Там, вдали, жар её тела эхом отдавался по всему интерфейсу — нагревалась обшивка корабля. Где-то в глубинах мозга он услышал свои и их вопли; вослед страху явились насекомые и утысячерённый страх обратился в забвение…
— Смерть совсем не такая, как я думал… — передал он всем, а вес их всё возрастал. «Волдырь» пел надменную песнь молотившим по обшивке воздушным потокам. И тело Стерека, и его мозг содрогались в такт биению отчаянно пытавшихся функционировать систем управления. Сознанием он прильнул к тем, кого любил, и дружно они провозгласили своё торжество в громкоговорителях «Волдыря», и голоса их влились в общую песнь жизни.
Рапсодия в деревянных тонах
Рапсодия стонет сотней голосов, пока Чарльз вырезает дату у неё на пятке. Десять лет, ровно десять лет сегодня. Ветры Санта-Аны скользят у неё под тростниковыми ногтями, закручиваются смерчем в ложбинках суставов. Горячий ветер, доносящий вонь Лос-Анджелеса, проникает сквозь миниатюрный узор на радужке и приоткрытые губы, и воздух отзвучивает в сотне умело сработанных внутренних перегородок, и обращается в стон — развивается в трель. Чарльз откладывает в сторону нож с тонким лезвием, с эбеновой рукоятью. Прикасается к блестящему вишнёвому дереву её щеки.

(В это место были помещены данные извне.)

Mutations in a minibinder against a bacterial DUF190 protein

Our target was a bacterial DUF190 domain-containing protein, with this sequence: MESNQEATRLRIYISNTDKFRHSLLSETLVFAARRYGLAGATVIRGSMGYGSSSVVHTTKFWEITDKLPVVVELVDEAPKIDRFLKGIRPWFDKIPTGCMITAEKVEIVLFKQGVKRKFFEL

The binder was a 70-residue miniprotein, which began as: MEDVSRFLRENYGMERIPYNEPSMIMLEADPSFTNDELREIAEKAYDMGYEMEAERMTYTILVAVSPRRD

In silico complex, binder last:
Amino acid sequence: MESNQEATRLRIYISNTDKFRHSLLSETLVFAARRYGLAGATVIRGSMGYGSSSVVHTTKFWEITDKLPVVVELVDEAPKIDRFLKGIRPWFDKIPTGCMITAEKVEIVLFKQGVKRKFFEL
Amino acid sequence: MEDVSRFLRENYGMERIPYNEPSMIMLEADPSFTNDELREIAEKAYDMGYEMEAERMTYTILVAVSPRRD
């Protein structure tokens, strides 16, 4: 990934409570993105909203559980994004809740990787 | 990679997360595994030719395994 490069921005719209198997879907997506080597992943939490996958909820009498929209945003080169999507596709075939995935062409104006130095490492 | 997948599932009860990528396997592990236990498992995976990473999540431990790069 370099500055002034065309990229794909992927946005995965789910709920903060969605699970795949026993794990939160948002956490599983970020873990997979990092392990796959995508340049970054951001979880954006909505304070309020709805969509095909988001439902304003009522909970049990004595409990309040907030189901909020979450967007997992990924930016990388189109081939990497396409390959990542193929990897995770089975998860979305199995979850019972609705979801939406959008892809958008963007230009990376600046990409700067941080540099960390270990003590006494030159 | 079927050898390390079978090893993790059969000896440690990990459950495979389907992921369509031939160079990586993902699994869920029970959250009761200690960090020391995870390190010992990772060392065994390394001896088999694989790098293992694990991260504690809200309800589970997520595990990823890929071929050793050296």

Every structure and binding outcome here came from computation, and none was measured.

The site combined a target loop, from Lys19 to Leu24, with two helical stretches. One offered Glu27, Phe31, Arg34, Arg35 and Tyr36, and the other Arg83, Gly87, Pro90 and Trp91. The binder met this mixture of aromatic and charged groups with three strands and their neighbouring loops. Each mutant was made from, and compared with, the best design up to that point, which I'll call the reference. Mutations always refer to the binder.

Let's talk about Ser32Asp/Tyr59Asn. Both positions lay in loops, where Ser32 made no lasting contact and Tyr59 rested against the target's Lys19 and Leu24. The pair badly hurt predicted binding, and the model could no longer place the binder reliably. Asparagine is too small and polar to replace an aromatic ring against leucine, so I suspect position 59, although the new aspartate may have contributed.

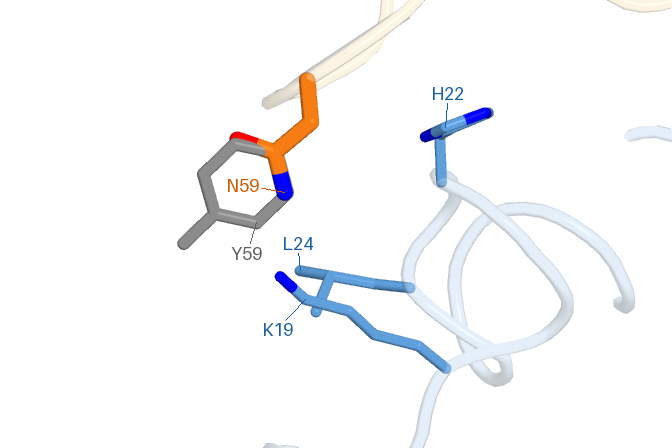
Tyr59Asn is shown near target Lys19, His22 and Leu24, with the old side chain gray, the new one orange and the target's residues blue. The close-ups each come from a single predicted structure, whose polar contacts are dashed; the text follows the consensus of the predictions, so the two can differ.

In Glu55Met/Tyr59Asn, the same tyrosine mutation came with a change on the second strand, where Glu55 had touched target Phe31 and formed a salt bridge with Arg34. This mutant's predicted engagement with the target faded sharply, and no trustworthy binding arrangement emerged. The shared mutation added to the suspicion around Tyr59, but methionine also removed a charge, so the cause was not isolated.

— Только ты, любовь моя. Теперь всё будет хорошо. — Он встаёт и берёт её за руку; Рапсодия напевает бессвязными мажорными аккордами, Барток в обработке Гершвина. Атласное дерево дрожит у него под пальцами. Хромая и волоча ногу, он тащит её к усыпанным дубовыми листьями перилам у края крыльца. Вместе они смотрят вдаль, в лос-анджелесское ночное марево, простёртое как самоцветные камни по просмолённой, проржавевшей равнине. Фары поблескивают сквозь заросли кактусов и наросты обнажённого камня, льнущие к обрыву под крыльцом. Далеко внизу рычит вороново-черный лендровер, подымаясь по размокшему просёлку.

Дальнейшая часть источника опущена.